→ Activity
From the listing below, restate word for word the lines from the line containing "Ser77Asn, with the" down through the line containing "Binder Leu40, on". Exclude pictures.

··· Given data ···

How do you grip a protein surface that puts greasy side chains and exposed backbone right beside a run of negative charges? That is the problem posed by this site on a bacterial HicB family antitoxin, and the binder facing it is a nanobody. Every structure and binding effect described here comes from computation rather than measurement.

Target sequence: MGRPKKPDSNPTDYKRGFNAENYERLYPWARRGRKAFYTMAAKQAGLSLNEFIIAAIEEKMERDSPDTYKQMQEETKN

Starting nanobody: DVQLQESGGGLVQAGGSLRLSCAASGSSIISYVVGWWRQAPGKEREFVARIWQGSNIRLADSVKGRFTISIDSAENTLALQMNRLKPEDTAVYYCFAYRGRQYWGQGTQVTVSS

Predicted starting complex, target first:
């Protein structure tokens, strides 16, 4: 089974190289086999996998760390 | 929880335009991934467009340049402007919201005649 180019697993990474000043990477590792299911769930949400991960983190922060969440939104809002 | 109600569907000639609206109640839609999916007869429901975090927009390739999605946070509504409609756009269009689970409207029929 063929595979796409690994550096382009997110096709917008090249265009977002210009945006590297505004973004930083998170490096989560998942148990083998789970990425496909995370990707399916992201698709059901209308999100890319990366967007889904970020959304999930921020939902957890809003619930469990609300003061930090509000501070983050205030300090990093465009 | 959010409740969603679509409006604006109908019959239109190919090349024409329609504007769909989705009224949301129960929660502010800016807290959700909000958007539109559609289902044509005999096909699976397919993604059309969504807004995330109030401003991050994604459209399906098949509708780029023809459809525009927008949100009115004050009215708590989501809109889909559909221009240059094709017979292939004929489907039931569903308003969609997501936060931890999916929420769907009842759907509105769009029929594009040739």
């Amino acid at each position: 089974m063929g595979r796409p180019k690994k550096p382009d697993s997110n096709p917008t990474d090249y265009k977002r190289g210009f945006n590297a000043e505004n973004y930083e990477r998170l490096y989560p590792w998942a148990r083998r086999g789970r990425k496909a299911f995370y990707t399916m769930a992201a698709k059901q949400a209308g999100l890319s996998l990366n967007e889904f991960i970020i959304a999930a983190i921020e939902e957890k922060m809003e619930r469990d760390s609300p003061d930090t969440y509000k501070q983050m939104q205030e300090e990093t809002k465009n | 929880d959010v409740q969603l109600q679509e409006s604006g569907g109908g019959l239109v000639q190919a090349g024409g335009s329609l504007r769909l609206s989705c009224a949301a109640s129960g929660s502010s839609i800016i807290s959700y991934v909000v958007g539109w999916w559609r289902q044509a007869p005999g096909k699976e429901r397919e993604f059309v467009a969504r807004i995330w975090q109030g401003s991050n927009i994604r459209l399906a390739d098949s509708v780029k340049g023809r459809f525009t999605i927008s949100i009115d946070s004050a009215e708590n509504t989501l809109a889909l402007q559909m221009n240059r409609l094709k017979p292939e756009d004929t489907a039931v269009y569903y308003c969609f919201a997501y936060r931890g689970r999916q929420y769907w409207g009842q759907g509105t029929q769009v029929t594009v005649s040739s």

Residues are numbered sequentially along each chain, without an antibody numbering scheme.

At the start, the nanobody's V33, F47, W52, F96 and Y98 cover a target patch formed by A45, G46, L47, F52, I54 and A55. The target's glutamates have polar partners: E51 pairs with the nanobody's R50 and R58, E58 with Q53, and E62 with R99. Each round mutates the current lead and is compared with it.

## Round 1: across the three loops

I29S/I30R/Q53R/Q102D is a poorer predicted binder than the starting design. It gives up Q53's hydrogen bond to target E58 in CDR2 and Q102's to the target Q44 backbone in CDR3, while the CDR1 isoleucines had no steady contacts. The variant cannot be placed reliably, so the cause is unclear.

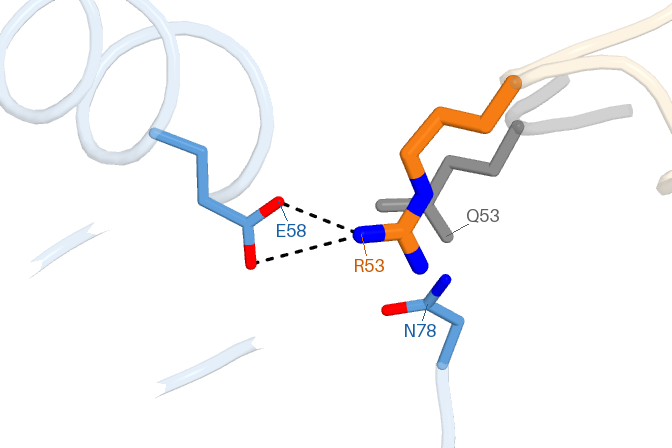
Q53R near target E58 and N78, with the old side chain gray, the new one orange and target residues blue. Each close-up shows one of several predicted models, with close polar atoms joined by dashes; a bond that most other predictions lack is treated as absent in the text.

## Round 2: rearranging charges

···
··· Given data ···

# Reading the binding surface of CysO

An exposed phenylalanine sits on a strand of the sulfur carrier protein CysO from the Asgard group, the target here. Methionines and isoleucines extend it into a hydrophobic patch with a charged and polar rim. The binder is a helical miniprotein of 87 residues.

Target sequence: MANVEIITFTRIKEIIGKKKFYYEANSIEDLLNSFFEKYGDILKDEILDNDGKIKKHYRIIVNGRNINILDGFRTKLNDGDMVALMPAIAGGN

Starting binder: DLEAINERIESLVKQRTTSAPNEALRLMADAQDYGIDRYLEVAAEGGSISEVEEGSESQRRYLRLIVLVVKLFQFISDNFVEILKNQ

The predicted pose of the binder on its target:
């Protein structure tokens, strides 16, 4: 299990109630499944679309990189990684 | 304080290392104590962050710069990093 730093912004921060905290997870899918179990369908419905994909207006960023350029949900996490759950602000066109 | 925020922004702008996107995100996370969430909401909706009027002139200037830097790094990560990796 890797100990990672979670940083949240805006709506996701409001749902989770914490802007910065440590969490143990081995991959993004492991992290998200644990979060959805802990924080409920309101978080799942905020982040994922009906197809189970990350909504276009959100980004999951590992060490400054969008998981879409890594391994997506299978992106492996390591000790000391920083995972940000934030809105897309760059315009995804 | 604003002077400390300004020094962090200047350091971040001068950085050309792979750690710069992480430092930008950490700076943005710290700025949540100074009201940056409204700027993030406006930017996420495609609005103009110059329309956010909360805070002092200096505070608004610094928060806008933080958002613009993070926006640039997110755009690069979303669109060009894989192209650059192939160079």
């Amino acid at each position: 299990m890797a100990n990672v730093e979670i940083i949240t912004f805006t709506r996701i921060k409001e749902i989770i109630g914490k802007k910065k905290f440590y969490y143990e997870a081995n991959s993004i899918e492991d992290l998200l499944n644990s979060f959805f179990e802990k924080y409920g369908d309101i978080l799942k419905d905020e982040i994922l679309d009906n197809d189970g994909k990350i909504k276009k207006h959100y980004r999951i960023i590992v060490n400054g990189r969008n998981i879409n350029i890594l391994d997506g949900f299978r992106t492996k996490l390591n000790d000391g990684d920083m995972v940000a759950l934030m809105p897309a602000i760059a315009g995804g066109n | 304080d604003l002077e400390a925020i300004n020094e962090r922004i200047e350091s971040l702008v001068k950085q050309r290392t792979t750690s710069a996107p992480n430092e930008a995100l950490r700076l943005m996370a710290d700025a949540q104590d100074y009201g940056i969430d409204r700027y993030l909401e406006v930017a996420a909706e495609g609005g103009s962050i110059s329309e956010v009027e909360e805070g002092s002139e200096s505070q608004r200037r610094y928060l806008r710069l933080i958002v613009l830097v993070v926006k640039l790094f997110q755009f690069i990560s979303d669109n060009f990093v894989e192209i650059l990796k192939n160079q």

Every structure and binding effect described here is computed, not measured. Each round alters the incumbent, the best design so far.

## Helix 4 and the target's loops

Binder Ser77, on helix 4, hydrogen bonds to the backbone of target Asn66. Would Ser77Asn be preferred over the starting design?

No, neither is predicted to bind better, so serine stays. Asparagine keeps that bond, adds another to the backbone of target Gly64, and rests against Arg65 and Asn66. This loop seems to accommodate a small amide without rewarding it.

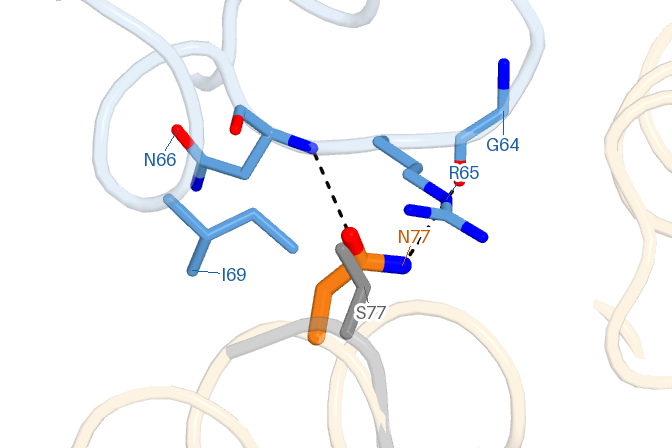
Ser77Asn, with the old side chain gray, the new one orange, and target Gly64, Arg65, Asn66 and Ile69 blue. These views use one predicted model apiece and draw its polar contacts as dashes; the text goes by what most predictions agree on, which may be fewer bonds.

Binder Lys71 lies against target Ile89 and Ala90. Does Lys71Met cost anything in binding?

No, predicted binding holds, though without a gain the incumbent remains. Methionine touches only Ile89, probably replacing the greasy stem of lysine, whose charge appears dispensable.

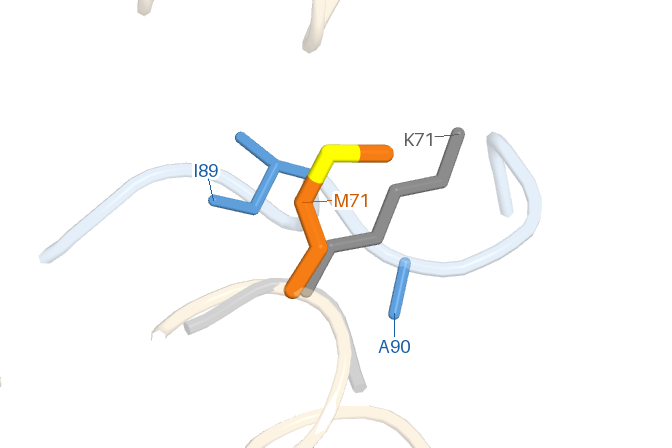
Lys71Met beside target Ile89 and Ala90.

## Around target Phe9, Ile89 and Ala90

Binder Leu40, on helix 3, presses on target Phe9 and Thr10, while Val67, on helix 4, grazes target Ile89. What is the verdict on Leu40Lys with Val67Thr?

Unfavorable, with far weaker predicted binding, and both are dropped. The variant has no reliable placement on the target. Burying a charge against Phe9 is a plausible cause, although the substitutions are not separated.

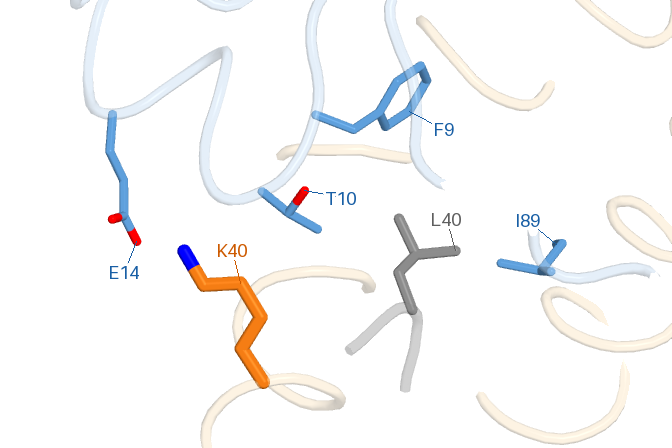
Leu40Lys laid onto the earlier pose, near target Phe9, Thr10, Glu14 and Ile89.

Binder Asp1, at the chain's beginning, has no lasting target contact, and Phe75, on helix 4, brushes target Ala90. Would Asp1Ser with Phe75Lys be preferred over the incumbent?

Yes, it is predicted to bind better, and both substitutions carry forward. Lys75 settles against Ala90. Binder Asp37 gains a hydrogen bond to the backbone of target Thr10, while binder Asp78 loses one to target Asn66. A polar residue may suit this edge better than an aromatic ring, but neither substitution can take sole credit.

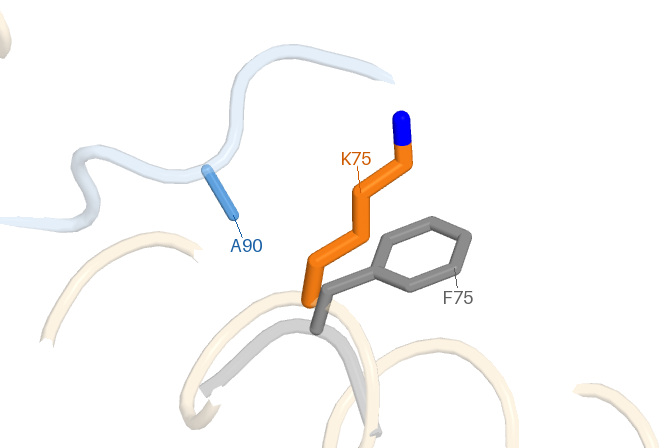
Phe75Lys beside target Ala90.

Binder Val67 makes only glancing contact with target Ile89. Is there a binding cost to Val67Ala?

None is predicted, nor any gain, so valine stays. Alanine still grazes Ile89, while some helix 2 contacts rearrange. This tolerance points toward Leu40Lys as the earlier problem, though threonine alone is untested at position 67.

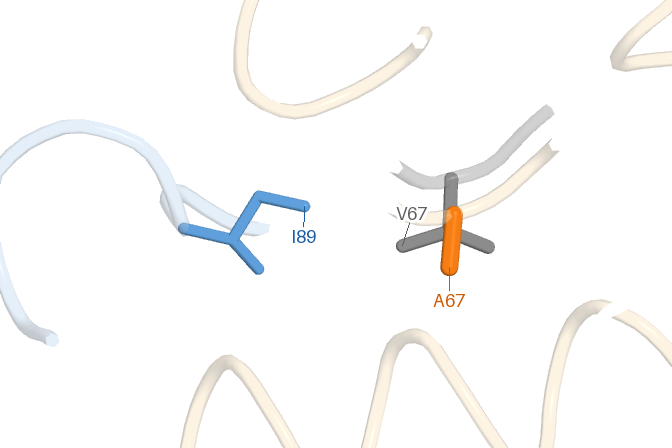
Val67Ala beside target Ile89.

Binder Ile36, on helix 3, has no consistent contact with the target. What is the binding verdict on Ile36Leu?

···

→ Result for this exercise
Ser77Asn, with the old side chain gray, the new one orange, and target Gly64, Arg65, Asn66 and Ile69 blue. These views use one predicted model apiece and draw its polar contacts as dashes; the text goes by what most predictions agree on, which may be fewer bonds.

Binder Lys71 lies against target Ile89 and Ala90. Does Lys71Met cost anything in binding?

No, predicted binding holds, though without a gain the incumbent remains. Methionine touches only Ile89, probably replacing the greasy stem of lysine, whose charge appears dispensable.

Lys71Met beside target Ile89 and Ala90.

## Around target Phe9, Ile89 and Ala90

Binder Leu40, on helix 3, presses on target Phe9 and Thr10, while Val67, on helix 4, grazes target Ile89. What is the verdict on Leu40Lys with Val67Thr?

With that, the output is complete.